Еще была тут одна барышня, соседка Лермонтова по Чембарской деревне, и упрашивала его не терять слов для нее и для воспоминания написать ей хоть строчку правды для ее альбома. Он ненавидел попрошаек и, чтоб отделаться от ее настойчивости, сказал: „Ну хорошо, дайте лист бумаги, я вам выскажу правду“. Соседка поспешно принесла бумагу и перо, он начал: „Три грации…“

Барышня смотрела через плечо на рождающиеся слова и воскликнула: „Михаил Юрьевич, без комплиментов, я правды хочу“.

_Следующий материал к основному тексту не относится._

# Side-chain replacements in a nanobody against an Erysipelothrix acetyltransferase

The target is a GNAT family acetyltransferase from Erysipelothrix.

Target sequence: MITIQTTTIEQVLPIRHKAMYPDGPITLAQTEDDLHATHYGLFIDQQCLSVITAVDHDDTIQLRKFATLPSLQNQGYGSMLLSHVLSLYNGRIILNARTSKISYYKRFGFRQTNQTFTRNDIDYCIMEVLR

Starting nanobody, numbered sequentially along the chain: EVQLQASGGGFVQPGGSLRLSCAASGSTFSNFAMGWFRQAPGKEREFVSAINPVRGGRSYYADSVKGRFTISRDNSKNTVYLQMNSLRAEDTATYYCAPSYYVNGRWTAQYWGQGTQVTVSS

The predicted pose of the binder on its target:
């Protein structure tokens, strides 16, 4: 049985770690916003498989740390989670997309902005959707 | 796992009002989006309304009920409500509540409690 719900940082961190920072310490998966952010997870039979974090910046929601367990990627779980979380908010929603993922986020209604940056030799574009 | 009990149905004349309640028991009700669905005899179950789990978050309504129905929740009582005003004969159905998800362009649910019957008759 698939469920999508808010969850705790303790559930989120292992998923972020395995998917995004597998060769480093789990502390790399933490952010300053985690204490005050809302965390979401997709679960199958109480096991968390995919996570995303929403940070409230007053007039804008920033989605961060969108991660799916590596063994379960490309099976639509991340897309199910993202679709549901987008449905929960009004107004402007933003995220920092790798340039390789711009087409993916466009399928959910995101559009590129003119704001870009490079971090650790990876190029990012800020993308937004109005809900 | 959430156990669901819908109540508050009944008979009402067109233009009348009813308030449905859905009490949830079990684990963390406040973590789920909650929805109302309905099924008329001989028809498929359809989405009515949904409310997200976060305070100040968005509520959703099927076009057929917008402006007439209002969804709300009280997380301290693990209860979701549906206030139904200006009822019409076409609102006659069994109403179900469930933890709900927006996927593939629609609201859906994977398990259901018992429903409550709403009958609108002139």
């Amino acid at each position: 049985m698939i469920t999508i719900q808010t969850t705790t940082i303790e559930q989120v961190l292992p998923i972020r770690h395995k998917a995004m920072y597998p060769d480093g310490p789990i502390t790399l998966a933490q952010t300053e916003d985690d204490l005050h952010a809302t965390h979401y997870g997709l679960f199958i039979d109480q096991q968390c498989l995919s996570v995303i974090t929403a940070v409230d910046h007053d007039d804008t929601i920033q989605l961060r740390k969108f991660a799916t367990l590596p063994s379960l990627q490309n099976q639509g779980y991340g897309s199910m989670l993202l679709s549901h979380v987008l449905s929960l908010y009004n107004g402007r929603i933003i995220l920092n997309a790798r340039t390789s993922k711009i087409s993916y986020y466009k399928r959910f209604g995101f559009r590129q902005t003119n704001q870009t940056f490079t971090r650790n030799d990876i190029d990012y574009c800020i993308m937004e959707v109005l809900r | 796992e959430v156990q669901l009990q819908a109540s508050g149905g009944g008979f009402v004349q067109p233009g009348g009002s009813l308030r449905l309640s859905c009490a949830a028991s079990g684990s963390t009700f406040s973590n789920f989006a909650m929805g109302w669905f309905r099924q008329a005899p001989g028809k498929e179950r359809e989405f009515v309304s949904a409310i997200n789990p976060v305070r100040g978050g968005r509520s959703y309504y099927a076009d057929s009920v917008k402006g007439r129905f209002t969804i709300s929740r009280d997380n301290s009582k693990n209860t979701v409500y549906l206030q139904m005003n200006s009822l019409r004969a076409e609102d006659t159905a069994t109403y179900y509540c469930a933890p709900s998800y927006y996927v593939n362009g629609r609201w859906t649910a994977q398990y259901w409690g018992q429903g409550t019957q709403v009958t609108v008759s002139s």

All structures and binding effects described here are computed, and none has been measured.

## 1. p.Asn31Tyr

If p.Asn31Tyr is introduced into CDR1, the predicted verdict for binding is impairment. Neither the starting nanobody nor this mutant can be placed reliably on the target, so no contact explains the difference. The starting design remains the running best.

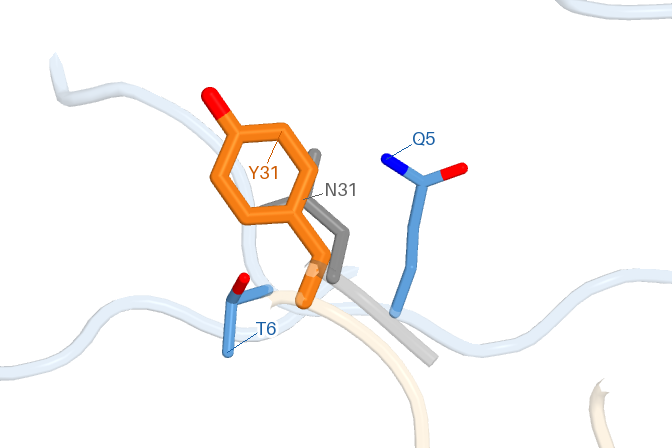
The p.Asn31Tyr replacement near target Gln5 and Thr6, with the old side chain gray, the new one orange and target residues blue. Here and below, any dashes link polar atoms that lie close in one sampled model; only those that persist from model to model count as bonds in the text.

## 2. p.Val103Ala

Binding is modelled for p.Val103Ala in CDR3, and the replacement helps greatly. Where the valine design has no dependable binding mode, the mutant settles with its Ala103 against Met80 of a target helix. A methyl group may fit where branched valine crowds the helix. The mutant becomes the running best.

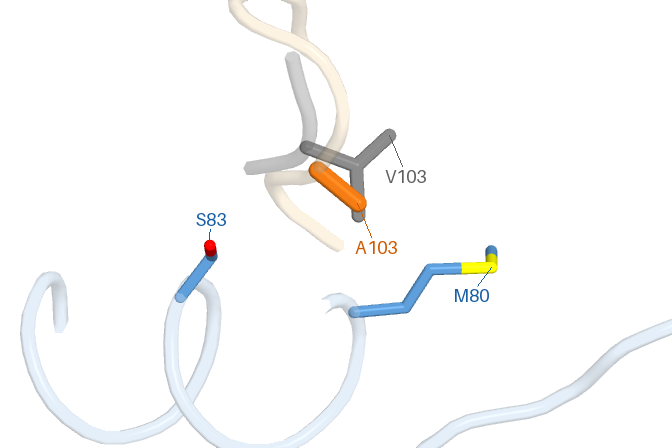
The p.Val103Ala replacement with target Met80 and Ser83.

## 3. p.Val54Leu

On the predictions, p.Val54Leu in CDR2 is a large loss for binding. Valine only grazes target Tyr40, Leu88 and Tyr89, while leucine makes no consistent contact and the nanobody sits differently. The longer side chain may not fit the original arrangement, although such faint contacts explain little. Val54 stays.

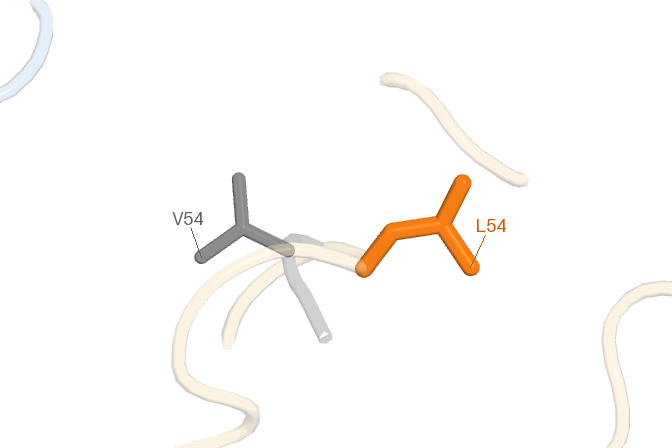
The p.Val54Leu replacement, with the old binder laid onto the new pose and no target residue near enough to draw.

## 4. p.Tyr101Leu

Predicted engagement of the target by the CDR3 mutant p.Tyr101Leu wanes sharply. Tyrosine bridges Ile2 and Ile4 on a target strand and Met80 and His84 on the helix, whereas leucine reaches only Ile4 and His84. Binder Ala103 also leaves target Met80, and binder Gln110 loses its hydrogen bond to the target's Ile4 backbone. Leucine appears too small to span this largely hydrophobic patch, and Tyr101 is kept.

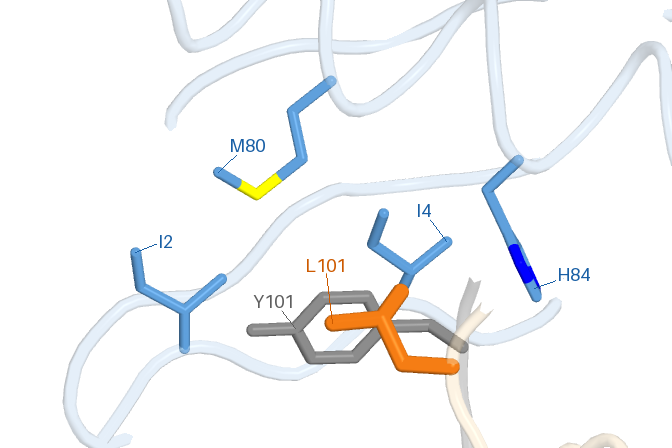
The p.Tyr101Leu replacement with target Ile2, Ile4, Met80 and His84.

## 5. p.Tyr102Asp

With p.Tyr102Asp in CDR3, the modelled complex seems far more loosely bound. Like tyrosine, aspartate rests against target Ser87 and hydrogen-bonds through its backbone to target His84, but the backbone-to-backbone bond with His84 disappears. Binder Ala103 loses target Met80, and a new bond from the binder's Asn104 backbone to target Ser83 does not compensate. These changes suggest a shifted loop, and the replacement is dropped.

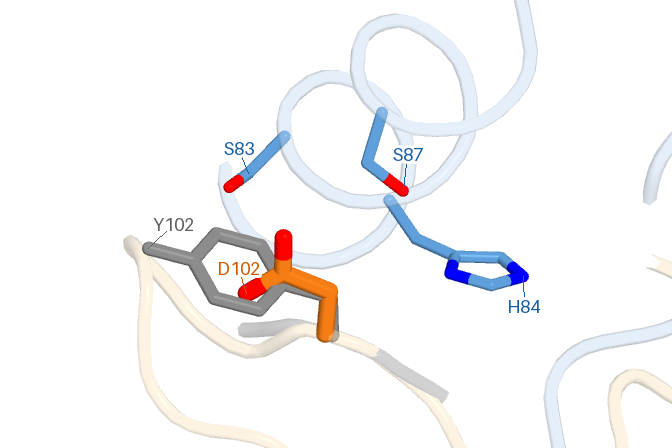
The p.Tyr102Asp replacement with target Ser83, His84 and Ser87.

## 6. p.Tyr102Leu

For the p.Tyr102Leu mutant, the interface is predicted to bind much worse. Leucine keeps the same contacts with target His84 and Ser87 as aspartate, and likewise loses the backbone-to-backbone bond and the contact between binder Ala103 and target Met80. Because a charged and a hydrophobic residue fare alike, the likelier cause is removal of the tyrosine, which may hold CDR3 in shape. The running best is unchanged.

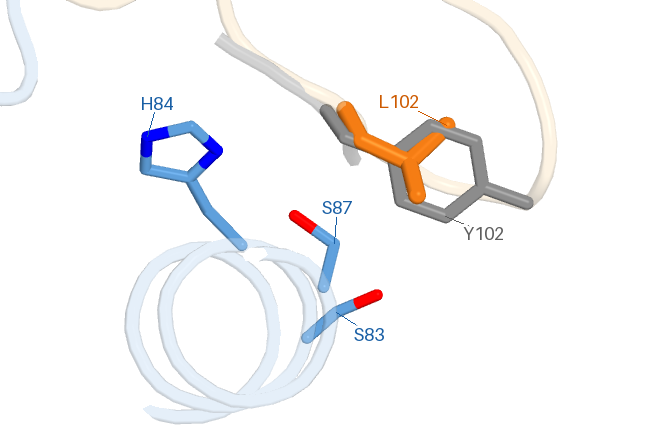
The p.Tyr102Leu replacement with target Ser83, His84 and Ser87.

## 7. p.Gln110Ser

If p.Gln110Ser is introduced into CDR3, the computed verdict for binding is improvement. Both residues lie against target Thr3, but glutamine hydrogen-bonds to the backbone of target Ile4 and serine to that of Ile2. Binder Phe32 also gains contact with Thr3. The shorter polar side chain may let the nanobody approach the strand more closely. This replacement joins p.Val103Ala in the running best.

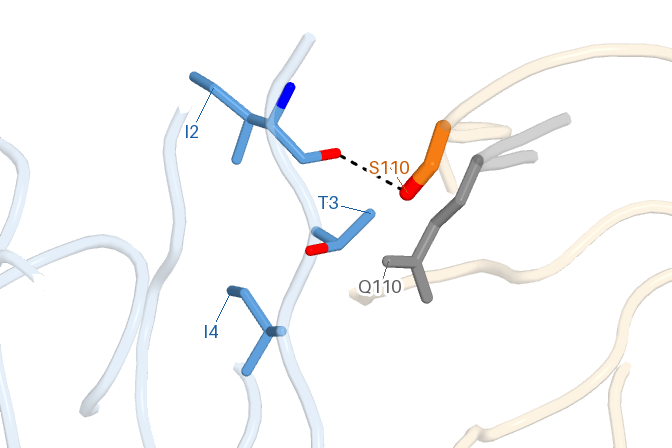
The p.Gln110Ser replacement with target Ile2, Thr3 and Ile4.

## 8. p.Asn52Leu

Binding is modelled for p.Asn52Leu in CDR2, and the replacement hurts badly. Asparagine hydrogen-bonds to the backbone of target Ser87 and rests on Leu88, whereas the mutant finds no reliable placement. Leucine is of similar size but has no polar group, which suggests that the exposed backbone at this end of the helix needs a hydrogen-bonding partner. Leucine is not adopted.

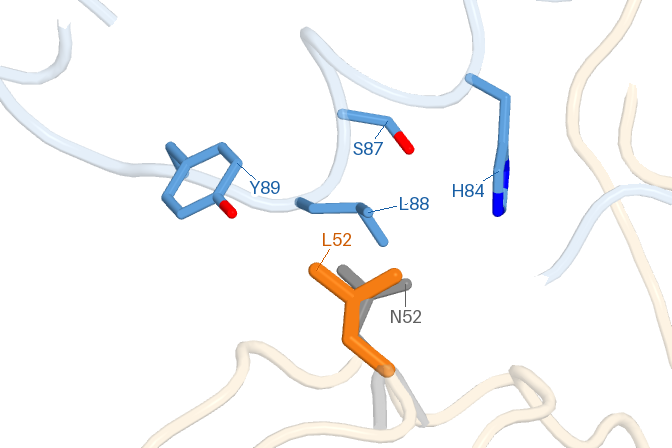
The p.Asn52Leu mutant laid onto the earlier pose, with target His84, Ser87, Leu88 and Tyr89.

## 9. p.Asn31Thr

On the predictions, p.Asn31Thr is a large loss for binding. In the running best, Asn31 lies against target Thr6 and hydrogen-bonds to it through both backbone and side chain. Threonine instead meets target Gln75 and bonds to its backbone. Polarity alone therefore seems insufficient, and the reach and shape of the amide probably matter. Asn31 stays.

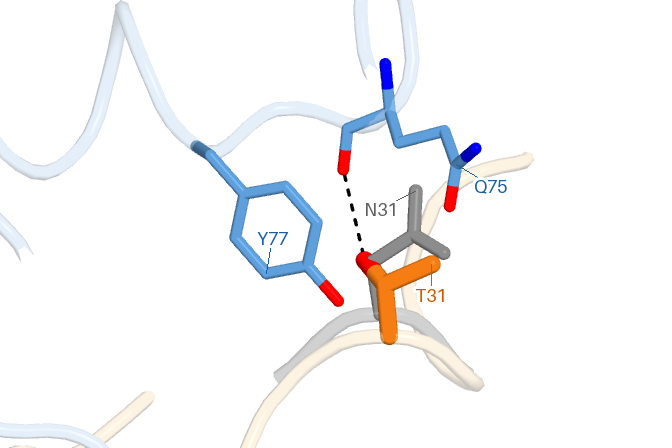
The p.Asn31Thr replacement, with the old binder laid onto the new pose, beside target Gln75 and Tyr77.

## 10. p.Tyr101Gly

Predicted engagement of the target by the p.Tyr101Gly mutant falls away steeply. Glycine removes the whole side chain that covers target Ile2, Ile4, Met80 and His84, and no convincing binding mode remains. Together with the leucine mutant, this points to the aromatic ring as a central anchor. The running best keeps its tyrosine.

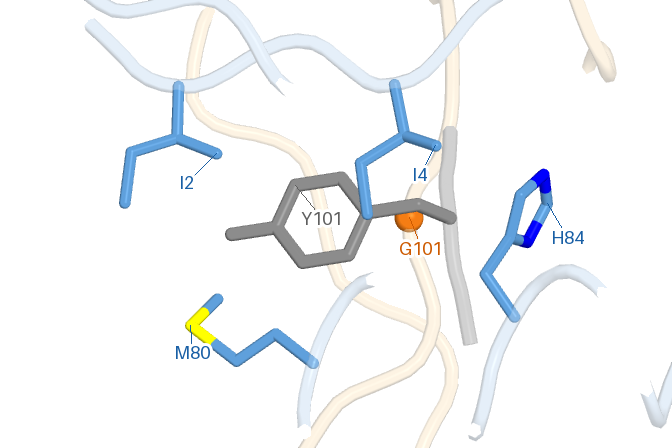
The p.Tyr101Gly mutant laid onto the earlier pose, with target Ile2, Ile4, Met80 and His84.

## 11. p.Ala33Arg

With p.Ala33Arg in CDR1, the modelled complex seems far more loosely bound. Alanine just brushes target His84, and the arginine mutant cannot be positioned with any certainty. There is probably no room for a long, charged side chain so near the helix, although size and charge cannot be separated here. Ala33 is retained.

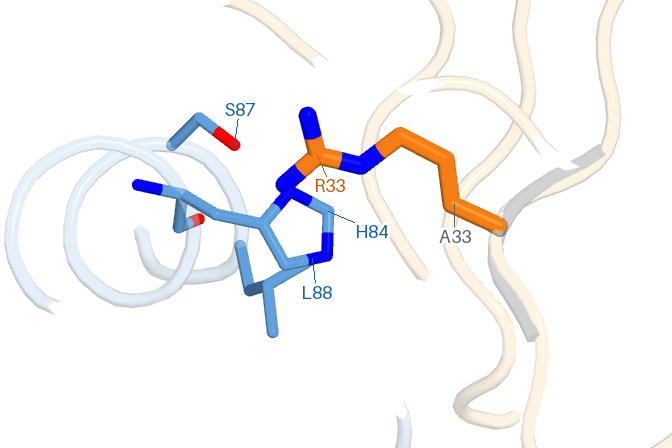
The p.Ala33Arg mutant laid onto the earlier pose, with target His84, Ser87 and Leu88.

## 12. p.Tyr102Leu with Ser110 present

— Не тревожьтесь, будет правда, — отвечал он и продолжал:

Три грации считались в древнем мире,
Родились вы… всё три, а не четыре.

За такую сцену можно было бы платить деньги; злое торжество Мишеля, душивший нас смех, слезы воспетой и утешения Jean Jacques, все представляло комическую картину…

Я до сих пор не дозналась, Лермонтова ли эта эпиграмма или нет.

Я упрекнула его, что для того случая он не потрудился выдумать ничего для меня, а заимствовался у Пушкина.

— И вы напрашиваетесь на правду? — спросил он.

— И я, потому что люблю правду.

— Подождите до завтрашнего дня.

Рано утром мне подали обыкновенную серенькую бумажку, сложенную запиской, запечатанную и с надписью: „Ей, правда“.

Когда весной разбитый лед
Рекой взволнованной идет,
Когда среди полей местами
Чернеет голая земля
И мгла ложится облаками
На полуюные поля, —
Мечтанье злое грусть лелеет
В душе неопытной моей.
Гляжу: природа молодеет,
Не молодеть лишь только ей.
Ланит спокойных пламень алый
С годами время унесет,
И тот, кто так страдал бывало,
Любви к ней в сердце не найдет.

Внизу очень мелко было написано карандашом, как будто противуядие этой едкой, по его мнению, правде:

Зови надежду — сновиденьем,
Неправду — истиной зови.
Не верь хвалам и увереньям,
Лишь верь одной моей любви!
Такой любви нельзя не верить,
Мой взор не скроет ничего,
С тобою грех мне лицемерить,
Ты слишком ангел для того.

Он непременно добивался моего сознания, что правда его была мне неприятна.

— Отчего же, — сказала я, — это неоспоримая правда, в ней нет ничего ни неприятного, ни обидного, ни непредвиденного; и вы, и я, все мы состаримся, сморщимся, — это неминуемо, если еще доживем; да, право, я и не буду жалеть о прекрасных ланитах, но, вероятно, пожалею о вальсе, мазурке, да еще как пожалею!